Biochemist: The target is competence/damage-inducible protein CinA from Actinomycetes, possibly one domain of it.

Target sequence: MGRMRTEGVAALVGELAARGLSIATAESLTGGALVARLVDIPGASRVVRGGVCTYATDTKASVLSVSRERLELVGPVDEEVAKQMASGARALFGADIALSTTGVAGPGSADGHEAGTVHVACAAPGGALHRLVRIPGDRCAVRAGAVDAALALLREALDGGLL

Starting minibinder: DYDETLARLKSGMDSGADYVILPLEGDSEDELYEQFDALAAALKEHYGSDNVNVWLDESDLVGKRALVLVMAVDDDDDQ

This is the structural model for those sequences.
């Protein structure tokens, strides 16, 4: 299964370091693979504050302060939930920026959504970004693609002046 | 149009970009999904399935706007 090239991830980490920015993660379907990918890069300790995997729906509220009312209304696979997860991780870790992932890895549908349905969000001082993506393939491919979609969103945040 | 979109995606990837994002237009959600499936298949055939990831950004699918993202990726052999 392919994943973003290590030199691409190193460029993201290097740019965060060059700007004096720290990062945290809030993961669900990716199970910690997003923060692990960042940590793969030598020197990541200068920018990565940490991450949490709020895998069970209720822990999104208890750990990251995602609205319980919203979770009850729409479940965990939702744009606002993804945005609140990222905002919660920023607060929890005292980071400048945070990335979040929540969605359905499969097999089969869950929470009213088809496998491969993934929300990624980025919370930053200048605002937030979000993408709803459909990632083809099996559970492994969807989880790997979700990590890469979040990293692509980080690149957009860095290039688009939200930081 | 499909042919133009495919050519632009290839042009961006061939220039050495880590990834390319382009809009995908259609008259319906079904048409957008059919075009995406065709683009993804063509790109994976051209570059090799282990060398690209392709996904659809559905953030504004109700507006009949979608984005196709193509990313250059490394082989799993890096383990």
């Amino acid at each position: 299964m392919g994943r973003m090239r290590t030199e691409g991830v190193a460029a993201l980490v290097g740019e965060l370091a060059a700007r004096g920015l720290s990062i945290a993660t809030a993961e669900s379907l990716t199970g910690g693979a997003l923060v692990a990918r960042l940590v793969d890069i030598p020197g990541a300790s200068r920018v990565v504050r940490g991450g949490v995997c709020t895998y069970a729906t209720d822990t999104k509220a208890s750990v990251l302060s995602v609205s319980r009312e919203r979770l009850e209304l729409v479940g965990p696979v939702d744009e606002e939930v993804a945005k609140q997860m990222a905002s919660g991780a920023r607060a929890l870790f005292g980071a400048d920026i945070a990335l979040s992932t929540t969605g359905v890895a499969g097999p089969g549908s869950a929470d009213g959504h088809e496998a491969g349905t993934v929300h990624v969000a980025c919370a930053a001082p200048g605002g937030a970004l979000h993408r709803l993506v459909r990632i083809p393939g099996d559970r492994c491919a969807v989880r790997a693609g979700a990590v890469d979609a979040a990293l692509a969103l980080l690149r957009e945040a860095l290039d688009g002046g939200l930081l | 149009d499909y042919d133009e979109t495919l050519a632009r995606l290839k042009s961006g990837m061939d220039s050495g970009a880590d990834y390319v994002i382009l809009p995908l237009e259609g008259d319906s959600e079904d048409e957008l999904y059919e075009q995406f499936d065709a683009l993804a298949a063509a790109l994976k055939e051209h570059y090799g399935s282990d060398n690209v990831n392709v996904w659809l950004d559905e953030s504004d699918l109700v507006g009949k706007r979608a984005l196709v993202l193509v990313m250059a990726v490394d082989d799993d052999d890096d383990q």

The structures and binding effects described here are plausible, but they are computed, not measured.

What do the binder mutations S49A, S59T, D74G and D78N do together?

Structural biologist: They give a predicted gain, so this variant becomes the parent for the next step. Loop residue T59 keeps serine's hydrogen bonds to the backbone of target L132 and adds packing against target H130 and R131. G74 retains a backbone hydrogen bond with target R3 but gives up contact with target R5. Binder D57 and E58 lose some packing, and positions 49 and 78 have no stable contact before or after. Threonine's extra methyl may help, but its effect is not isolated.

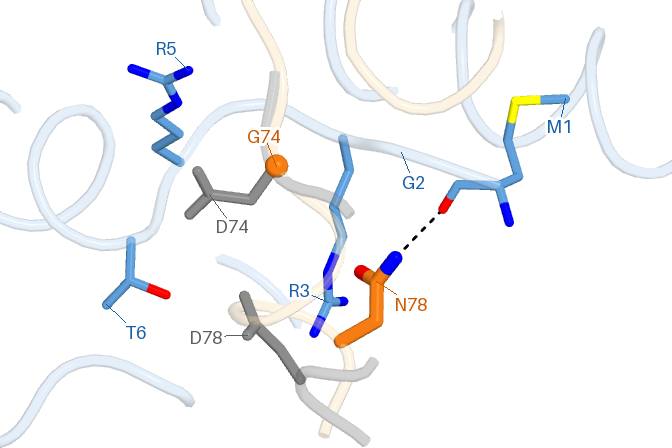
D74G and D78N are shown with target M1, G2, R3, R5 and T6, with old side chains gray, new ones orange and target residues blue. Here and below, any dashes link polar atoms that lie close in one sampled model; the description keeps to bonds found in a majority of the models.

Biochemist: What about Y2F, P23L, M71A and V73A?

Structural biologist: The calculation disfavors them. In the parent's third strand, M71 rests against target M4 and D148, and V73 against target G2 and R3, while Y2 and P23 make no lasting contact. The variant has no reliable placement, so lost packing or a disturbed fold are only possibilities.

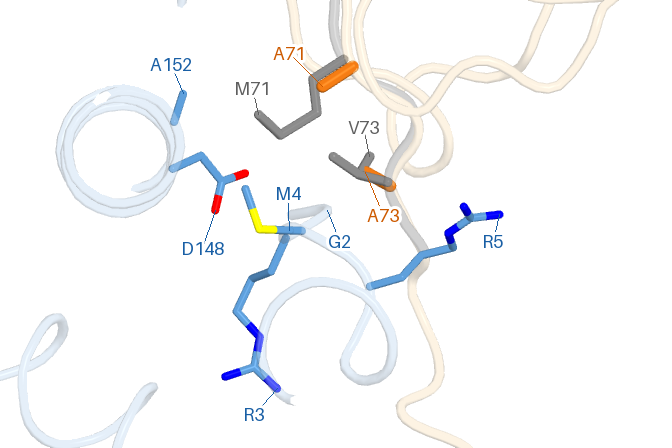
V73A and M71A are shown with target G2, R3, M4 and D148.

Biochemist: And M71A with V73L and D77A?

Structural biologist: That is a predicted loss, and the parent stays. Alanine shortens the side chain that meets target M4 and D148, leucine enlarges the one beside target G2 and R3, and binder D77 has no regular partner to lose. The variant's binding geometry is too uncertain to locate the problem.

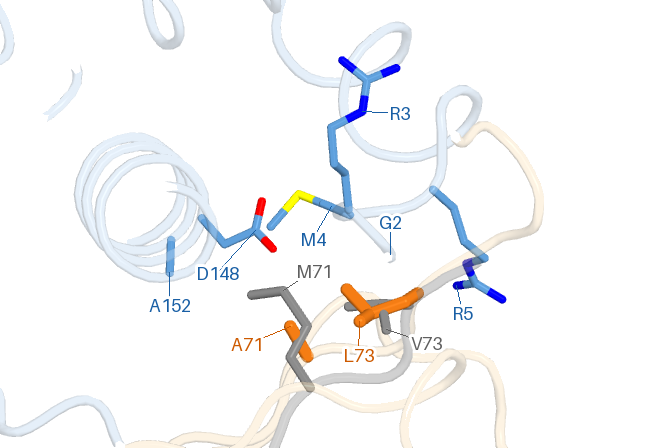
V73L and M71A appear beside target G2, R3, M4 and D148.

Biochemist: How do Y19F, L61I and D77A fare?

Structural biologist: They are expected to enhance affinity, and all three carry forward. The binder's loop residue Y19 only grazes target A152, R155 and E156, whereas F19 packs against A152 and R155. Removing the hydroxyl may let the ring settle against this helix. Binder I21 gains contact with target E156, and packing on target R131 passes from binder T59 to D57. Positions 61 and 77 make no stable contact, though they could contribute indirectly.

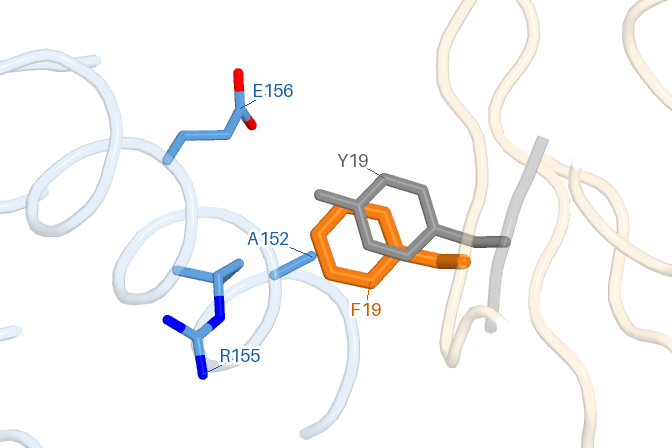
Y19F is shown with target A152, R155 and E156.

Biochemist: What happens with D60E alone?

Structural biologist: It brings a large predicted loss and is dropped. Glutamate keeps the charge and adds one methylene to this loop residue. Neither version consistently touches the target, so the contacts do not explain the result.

- - - - -

> [WORK TASK]:
Please return every line from the first one in the records above down to the line containing "This is the", including both, exactly as written and nothing more.

> [SOLUTION]:
Biochemist: The target is competence/damage-inducible protein CinA from Actinomycetes, possibly one domain of it.

Target sequence: MGRMRTEGVAALVGELAARGLSIATAESLTGGALVARLVDIPGASRVVRGGVCTYATDTKASVLSVSRERLELVGPVDEEVAKQMASGARALFGADIALSTTGVAGPGSADGHEAGTVHVACAAPGGALHRLVRIPGDRCAVRAGAVDAALALLREALDGGLL

Starting minibinder: DYDETLARLKSGMDSGADYVILPLEGDSEDELYEQFDALAAALKEHYGSDNVNVWLDESDLVGKRALVLVMAVDDDDDQ

This is the structural model for those sequences.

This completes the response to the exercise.